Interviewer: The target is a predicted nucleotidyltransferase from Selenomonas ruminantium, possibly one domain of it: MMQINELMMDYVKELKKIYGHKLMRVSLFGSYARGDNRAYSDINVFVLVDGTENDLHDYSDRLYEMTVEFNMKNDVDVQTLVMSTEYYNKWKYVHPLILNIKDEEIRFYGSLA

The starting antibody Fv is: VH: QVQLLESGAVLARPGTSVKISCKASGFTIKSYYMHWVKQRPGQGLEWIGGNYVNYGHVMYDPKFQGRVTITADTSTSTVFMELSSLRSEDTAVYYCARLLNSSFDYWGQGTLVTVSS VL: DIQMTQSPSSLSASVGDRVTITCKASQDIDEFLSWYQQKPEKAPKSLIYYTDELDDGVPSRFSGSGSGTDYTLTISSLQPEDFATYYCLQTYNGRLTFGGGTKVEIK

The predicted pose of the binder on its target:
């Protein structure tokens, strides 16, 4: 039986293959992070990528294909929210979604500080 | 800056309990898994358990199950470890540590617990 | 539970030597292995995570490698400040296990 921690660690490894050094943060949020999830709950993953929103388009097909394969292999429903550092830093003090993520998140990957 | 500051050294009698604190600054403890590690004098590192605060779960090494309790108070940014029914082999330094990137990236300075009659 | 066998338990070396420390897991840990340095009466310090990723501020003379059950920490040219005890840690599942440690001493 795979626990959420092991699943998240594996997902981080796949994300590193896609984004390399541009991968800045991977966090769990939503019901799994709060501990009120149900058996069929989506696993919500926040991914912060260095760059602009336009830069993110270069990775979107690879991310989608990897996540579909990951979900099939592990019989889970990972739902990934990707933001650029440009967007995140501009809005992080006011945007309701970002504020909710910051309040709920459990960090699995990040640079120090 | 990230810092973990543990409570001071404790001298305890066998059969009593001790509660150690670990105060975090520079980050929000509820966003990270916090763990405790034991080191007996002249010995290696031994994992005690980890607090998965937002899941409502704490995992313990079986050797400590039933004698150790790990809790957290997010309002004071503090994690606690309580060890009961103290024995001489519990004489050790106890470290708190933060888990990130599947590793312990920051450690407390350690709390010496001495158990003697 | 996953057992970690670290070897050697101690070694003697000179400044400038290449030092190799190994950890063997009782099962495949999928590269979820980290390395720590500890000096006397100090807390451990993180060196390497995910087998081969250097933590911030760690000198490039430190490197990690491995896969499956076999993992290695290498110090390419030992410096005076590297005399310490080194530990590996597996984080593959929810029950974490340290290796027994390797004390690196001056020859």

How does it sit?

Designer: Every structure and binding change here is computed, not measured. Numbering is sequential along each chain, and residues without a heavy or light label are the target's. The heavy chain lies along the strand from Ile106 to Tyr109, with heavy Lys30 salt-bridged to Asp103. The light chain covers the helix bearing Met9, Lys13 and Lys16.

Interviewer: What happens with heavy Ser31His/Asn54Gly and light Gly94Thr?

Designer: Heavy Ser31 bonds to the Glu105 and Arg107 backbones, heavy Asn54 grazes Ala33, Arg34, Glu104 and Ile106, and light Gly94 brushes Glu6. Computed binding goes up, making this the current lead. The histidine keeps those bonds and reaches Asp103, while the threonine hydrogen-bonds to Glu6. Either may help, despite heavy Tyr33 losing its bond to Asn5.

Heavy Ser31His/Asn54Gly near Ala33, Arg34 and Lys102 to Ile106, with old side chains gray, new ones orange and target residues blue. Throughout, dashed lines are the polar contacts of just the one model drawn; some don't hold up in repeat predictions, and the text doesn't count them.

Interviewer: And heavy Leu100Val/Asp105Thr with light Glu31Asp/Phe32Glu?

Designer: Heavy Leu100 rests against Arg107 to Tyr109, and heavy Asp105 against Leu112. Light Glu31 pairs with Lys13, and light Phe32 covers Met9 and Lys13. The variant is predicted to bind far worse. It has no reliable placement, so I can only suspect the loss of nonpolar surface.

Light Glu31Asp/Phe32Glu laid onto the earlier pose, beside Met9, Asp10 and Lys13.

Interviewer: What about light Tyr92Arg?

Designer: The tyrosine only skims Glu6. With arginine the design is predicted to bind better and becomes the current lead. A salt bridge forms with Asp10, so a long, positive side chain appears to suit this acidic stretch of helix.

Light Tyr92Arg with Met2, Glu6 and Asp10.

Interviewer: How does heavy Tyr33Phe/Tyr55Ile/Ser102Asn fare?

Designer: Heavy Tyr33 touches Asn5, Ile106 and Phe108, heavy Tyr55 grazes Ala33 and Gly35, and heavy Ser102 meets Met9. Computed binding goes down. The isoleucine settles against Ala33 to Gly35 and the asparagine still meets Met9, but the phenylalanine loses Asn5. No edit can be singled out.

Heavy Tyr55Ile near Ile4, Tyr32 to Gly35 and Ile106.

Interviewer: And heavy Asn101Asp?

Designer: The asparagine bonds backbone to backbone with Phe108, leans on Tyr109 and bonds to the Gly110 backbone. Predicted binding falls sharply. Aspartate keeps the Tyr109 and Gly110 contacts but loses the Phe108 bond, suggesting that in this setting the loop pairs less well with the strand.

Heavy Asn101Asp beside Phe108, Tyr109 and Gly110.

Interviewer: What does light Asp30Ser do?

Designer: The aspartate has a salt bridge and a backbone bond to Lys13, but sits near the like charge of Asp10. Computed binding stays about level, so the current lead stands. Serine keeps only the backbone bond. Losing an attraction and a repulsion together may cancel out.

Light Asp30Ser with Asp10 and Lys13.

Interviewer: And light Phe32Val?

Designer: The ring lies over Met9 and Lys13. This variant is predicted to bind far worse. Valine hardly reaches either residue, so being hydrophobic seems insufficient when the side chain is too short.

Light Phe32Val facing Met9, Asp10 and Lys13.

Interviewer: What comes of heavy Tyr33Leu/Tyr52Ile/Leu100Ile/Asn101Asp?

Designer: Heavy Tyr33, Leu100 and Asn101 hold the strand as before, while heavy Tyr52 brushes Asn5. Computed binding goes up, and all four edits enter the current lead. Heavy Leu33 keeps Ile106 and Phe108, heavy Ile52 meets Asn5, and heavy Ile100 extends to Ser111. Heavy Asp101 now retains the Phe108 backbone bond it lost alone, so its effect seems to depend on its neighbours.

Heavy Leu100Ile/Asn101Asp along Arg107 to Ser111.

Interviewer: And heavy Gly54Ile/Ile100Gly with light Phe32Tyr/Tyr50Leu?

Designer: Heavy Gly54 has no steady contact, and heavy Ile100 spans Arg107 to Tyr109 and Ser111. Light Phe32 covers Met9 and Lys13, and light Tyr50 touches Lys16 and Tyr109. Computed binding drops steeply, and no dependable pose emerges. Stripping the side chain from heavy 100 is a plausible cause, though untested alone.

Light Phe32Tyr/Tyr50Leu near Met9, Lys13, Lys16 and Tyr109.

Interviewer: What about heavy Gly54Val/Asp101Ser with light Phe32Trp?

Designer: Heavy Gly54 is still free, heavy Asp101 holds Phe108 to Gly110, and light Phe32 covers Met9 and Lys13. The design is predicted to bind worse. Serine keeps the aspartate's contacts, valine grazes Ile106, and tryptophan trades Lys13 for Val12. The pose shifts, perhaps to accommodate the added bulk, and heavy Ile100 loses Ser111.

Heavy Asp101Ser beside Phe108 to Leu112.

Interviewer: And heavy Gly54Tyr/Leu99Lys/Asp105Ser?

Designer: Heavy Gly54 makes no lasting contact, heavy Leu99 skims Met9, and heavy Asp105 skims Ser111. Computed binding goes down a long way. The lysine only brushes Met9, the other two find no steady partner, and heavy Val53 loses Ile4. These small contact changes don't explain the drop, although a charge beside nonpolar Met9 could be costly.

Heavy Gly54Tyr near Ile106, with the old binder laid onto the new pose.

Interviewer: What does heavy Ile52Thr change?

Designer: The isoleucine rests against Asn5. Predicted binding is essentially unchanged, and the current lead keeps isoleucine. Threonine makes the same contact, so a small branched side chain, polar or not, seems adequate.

> _Task goal_
Give an exact copy of the lines above from the line with "Interviewer: What comes" up to and including the line with "Heavy Asp101Ser beside Phe108 to Leu112.", and leave everything else out.

> _Problem solution_
Interviewer: What comes of heavy Tyr33Leu/Tyr52Ile/Leu100Ile/Asn101Asp?

Designer: Heavy Tyr33, Leu100 and Asn101 hold the strand as before, while heavy Tyr52 brushes Asn5. Computed binding goes up, and all four edits enter the current lead. Heavy Leu33 keeps Ile106 and Phe108, heavy Ile52 meets Asn5, and heavy Ile100 extends to Ser111. Heavy Asp101 now retains the Phe108 backbone bond it lost alone, so its effect seems to depend on its neighbours.

Heavy Leu100Ile/Asn101Asp along Arg107 to Ser111.

Interviewer: And heavy Gly54Ile/Ile100Gly with light Phe32Tyr/Tyr50Leu?

Designer: Heavy Gly54 has no steady contact, and heavy Ile100 spans Arg107 to Tyr109 and Ser111. Light Phe32 covers Met9 and Lys13, and light Tyr50 touches Lys16 and Tyr109. Computed binding drops steeply, and no dependable pose emerges. Stripping the side chain from heavy 100 is a plausible cause, though untested alone.

Light Phe32Tyr/Tyr50Leu near Met9, Lys13, Lys16 and Tyr109.

Interviewer: What about heavy Gly54Val/Asp101Ser with light Phe32Trp?

Designer: Heavy Gly54 is still free, heavy Asp101 holds Phe108 to Gly110, and light Phe32 covers Met9 and Lys13. The design is predicted to bind worse. Serine keeps the aspartate's contacts, valine grazes Ile106, and tryptophan trades Lys13 for Val12. The pose shifts, perhaps to accommodate the added bulk, and heavy Ile100 loses Ser111.

Heavy Asp101Ser beside Phe108 to Leu112.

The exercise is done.